At the other end of book-production technology, the "gift books" and "souvenirs" that were in vogue in the 1830s and 1840s (and which, like the cheap "supplements," also tended to blur the boundaries between books and periodicals) featured elaborate, state-of-the-art bindings, illustrations, and printing, at prices within reach of the growing genteel middle class. Although well-known writers sometimes contributed to these gift books, they were clearly less important as texts than they were as artifacts of genteel culture and showcases for bookmaking arts. Publishers also printed elaborately bound and embossed, gilt-edged, and illustrated editions of selected individual works, from Bibles to poetry. Harper's tremendously ambitious Harper's Illustrated Bible, published serially in fifty-four parts (1843846), was an important early demonstration of the marketability of elaborately illustrated books, though developments in illustration ultimately had a greater impact on magazines than on book production.
At the beginning of the nineteenth century, Philadelphia, New York, and Boston were the three largest cities in the United States. Because publishing was largely a local enterprise before 1820, it is not surprising that the largest cities were also the largest producers of books. More extended book distribution was hampered at this time by difficult and unreliable roadways, and so, until mid-century, distribution of goods depended heavily on waterways. This was a significant factor in the steady rise of Philadelphia and New York as major publishing centers, with their combination of deep harbors and their access to navigable inland waterways enabling them to reach both coastal and inland markets.
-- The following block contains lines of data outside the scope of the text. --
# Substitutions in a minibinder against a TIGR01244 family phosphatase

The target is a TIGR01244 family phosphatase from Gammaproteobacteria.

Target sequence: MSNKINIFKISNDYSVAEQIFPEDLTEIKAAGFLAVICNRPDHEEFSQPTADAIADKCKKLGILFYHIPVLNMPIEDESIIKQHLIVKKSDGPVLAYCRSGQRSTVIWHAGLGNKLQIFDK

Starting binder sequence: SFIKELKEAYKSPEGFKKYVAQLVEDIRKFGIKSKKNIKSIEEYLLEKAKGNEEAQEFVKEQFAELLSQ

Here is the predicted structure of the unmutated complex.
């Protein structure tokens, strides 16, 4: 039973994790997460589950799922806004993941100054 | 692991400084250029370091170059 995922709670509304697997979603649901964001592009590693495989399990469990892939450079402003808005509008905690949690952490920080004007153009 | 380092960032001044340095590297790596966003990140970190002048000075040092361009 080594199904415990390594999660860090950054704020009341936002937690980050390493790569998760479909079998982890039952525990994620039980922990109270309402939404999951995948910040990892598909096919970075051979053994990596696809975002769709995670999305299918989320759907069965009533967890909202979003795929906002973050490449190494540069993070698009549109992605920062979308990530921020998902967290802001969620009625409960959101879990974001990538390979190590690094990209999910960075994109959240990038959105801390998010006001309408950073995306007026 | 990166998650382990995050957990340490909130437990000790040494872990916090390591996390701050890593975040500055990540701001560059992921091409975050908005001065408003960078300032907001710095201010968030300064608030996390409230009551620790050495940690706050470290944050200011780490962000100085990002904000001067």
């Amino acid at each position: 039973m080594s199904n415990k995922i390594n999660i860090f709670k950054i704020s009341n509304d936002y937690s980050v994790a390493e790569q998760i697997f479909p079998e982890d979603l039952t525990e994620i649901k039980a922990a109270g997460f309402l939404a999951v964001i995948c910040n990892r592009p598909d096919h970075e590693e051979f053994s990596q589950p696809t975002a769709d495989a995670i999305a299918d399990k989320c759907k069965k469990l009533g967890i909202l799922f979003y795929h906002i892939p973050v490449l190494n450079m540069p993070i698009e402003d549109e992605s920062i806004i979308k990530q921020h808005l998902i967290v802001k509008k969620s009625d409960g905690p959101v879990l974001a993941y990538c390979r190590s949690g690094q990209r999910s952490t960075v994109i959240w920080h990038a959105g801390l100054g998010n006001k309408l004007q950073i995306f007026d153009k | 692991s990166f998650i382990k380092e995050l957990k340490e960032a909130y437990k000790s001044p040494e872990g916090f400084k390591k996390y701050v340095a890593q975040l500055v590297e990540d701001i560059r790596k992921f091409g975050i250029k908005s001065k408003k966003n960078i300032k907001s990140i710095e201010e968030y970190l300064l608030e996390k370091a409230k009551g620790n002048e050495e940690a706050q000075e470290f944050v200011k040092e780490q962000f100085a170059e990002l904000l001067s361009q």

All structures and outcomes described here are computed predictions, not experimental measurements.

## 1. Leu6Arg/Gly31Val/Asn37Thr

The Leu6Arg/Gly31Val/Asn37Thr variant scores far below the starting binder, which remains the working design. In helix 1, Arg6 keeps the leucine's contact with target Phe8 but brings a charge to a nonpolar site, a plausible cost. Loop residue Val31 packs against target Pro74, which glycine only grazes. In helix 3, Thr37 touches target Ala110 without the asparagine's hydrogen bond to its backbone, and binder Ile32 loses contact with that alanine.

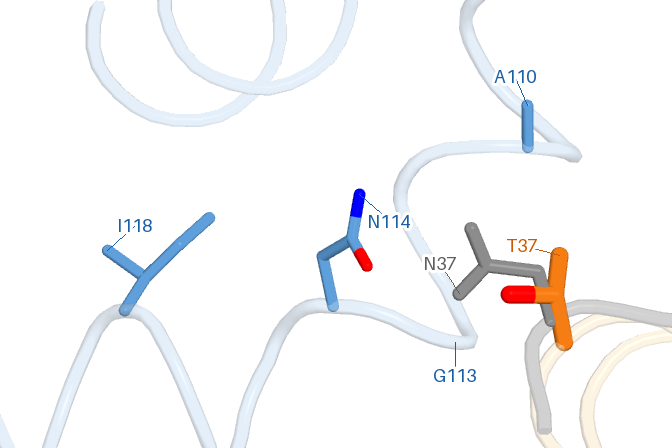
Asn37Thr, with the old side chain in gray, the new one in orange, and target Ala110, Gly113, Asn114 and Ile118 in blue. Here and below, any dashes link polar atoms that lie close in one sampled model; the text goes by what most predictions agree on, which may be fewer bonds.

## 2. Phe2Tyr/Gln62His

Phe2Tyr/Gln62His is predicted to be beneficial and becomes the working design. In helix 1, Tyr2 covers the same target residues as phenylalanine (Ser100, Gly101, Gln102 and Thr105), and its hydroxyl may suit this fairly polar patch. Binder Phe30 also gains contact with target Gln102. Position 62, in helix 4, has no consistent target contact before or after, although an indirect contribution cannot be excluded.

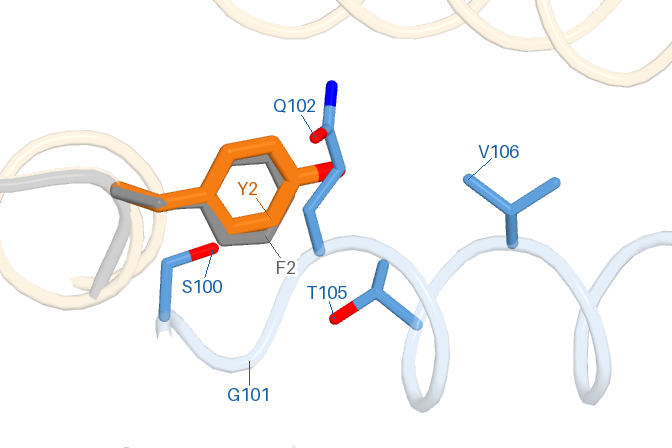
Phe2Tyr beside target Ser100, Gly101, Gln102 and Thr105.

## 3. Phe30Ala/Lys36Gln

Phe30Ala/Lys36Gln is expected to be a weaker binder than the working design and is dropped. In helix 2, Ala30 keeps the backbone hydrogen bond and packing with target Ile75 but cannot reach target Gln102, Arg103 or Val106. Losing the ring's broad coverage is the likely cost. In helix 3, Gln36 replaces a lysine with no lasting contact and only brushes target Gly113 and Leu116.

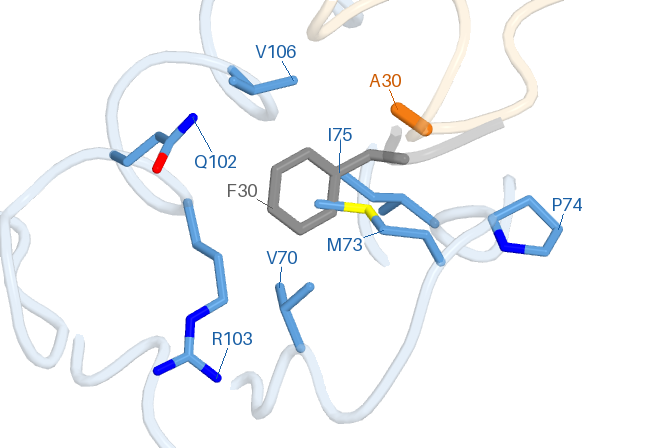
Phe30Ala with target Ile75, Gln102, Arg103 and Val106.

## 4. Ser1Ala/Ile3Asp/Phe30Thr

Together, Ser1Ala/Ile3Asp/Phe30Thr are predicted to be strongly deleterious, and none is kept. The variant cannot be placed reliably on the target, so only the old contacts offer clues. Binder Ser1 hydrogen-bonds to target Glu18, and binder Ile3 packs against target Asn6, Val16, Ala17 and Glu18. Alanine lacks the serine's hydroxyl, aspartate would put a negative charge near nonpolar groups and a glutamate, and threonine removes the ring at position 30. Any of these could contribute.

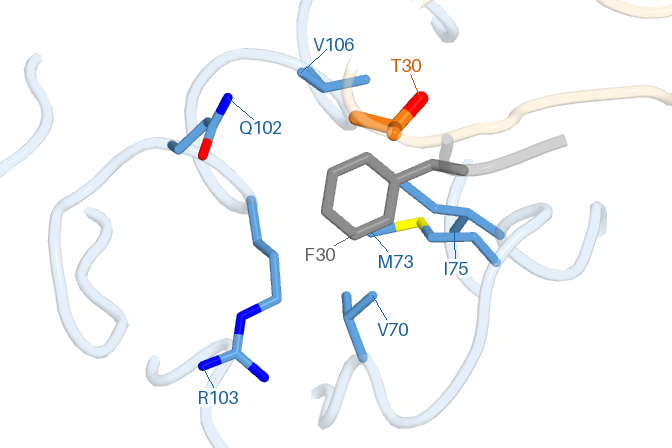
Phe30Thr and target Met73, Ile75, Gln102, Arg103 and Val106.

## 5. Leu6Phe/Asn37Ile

Philadelphia tended to dominate the southern market, New York the western market. The completion of the Erie Canal in 1825 was a major advance in the reliable and timely distribution of goods into the West, and it especially benefited the rise of New York as a publishing center. Boston was the third major publishing center, with a strong, highly literate local market and a good harbor for expanded coastal trade, but it was hampered by its lack of navigable rivers inland. In the West, Cincinnati's situation on the Ohio River made it the leading western publishing center until after the Civil War. Waterways were not reliably accessible year-round, however, and winter freezes largely constrained extended book distribution to seasonal cycles.
The introduction of the railroad was therefore crucial to the extension of affordable and dependable distribution of goods beyond local markets, and the rapid expansion of the railways after the 1840s was crucial to the consolidation and nationalization of the publishing industry. Prior to mid-century, Boston publishers had been quite slow to engage in wholesale publishing and extended distribution, and they tended to retain the identity of local printers and retailers, competing more with each other for the local retail trade than with New York and Philadelphia publishers for a more extended, national market. The development of the railways, however, and particularly the extension of railways beyond the Alleghenies as of 1850, was an important factor in the reemergence of Boston as a major publishing center. The first transcontinental railroad, completed in 1869, of course dramatically transformed accessibility to the emerging Far West at the very end of the period under consideration here.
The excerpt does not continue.